毎日毎日暑い暑いと言っていたはずが、いまやコート無しでは過ごせない気温である。思えば
今年は夏と冬以外の季節がずいぶんと短かった気がする。これでは四季ではなく二季ではな
いか。過ごしやすい春と秋が長くなってくれたほうが、暑さ寒さに弱いオジサンは嬉しいです。
とか書いていたら、たった今テレビで水道凍結注意のテロップが流れた。温暖な地域に住んで
いる方には馴染みがないかもしれないけれど、北海道なんかの寒い地方では、夜間気温が非常に
下がる日には水道管内の水を抜いてやらなくてはならない。これを怠ると水道管の中に残った
水が凍り、増えた体積に管が耐えられなくなって破裂してしまうのである。当然朝になって
氷が融ければ止め処なく水が流れるし、修理費は請求されるしで大変な事態になってしまう。
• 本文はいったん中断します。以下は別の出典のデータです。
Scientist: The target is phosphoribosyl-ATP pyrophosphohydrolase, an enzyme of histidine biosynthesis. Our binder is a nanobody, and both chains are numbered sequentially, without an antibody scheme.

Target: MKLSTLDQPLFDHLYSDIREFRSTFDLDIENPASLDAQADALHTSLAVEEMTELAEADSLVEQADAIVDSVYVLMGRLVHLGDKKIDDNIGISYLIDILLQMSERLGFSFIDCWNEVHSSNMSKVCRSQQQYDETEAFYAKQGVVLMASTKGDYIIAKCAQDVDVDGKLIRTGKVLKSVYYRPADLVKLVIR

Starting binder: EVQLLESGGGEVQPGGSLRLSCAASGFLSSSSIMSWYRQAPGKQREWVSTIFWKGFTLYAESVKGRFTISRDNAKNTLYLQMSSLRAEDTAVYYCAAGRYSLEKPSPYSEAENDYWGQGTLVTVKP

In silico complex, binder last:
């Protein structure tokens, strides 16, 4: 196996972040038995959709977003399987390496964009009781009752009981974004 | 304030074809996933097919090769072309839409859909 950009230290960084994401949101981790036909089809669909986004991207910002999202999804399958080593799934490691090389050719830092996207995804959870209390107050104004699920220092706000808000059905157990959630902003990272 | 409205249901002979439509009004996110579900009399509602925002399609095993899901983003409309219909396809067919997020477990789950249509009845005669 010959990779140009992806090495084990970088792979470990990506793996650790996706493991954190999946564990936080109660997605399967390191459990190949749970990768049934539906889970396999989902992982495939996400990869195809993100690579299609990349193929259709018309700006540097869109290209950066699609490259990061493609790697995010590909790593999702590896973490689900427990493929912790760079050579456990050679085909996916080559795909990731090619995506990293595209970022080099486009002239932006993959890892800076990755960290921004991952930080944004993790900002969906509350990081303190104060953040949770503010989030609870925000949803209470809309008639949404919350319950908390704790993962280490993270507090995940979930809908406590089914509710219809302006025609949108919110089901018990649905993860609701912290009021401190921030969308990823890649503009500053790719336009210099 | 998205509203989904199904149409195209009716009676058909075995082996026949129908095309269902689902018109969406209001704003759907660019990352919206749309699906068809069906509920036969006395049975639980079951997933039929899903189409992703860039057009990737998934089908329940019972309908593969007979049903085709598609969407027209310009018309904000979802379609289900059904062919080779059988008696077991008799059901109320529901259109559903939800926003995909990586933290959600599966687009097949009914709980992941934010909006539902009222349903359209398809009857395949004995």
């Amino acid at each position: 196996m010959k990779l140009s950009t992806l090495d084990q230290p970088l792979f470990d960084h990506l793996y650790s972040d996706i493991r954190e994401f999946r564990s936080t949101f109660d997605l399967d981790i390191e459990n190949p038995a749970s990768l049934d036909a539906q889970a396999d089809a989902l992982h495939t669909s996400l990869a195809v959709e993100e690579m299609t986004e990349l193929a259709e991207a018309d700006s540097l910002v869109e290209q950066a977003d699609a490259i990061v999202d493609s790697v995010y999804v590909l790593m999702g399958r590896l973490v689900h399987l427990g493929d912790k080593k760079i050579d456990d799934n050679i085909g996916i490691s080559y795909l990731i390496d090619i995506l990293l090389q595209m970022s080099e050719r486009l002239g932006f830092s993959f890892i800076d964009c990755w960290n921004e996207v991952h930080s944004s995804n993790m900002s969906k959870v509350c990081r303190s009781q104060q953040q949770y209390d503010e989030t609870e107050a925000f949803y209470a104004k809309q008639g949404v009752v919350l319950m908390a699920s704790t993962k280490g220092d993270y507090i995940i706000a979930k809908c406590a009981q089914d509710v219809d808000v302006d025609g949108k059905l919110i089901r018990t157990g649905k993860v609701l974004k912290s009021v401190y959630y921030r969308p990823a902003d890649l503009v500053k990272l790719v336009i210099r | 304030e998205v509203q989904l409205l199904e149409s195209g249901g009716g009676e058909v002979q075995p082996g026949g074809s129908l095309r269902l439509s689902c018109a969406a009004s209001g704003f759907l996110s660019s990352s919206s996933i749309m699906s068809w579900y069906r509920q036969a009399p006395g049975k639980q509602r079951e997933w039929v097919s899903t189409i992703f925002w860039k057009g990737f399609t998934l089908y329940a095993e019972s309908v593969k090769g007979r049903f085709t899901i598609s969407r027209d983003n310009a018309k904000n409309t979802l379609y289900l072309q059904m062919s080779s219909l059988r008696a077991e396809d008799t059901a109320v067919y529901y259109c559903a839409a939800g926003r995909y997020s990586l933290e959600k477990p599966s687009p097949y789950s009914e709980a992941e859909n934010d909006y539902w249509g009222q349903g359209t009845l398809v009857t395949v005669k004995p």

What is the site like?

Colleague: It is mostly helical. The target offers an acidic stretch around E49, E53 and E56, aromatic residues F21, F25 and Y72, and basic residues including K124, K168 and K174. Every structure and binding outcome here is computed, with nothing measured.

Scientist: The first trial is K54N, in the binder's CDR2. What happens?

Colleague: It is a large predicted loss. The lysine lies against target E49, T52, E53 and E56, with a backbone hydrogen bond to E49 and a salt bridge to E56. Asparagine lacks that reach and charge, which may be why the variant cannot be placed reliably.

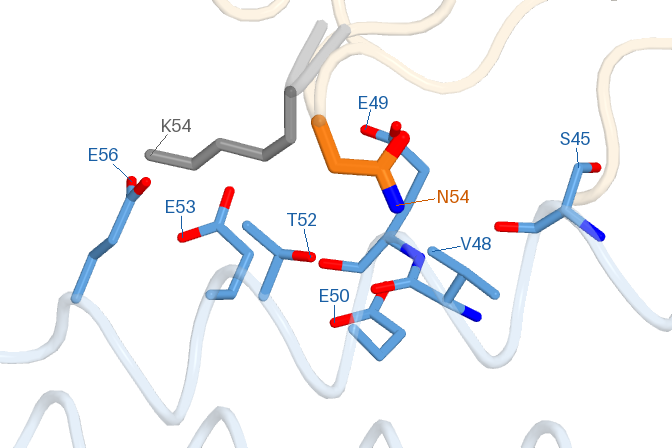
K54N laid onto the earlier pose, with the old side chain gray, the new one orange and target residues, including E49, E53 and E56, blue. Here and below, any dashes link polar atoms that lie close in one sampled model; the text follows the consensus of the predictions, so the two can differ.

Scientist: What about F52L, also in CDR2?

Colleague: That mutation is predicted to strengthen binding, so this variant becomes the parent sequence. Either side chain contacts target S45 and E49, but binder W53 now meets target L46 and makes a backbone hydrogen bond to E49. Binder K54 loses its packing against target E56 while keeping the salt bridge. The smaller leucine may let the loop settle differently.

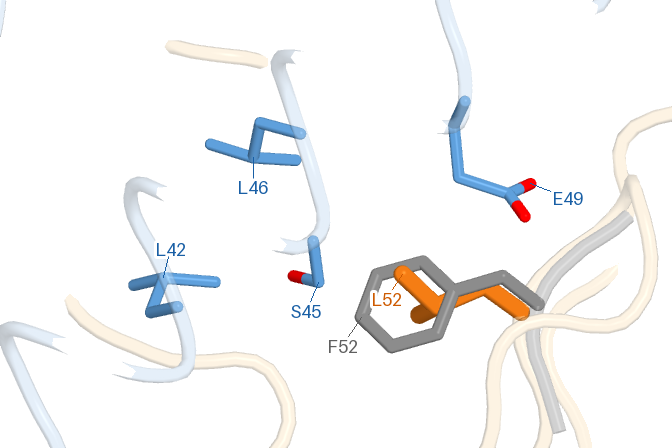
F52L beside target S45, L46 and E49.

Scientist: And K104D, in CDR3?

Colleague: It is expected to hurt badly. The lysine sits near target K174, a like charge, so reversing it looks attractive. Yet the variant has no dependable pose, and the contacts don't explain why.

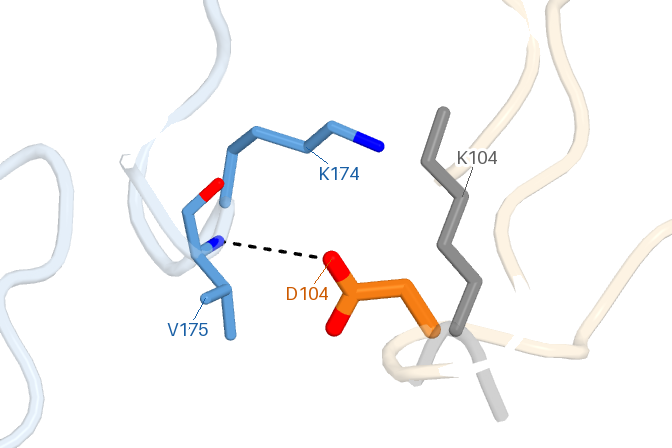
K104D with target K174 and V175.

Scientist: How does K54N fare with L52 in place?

それほどまでに寒い寒い外を歩いてやっと家に辿り着くと、この時期やっぱり嬉しいのは
温かいお湯を満々と湛えた湯船の存在である。芯まで冷え切った身体をほっかほかに温めて
くれる救世主。そんな我が家の湯船に異常が生じたのは昨日のことであった。
「今日は半身浴だから」
部屋でごろごろしているボクの頭の上で、妹がそう言い放った。詳しく聞いてみると湯船に
お湯が半分しか溜まらないのだという。ボタンを押せば湯船一杯分のお湯が出るはずなのに、
ドアを開けてみたらどうにも足りない。そのうち修理を頼むと言うので、
「ふうん」
とか適当な返事をしておいた。そして夕食を食べ、さあ風呂に入ろうと服を脱いで洗い場に
立つと、ボクの目の前にあったのは数センチしかお湯のない湯船であった。ご存知の方も多いか
と思うが、ボクは非常に目が悪い。以前にも洗い場の隅に、両手に余るほど大きなイカがいる
ように見えたことがあった。そのイカらしき物体と素っ裸のまま数十秒にらみ合った挙句、
勇気を振り絞って摘み上げてみたら、なんとそれは白い雑巾であった。自宅の風呂。素っ裸で
ファイティングポーズをとる二十四歳の男性。そしてその視線の先にあるのはただの雑巾。
はっきり言って馬鹿である。
(続く)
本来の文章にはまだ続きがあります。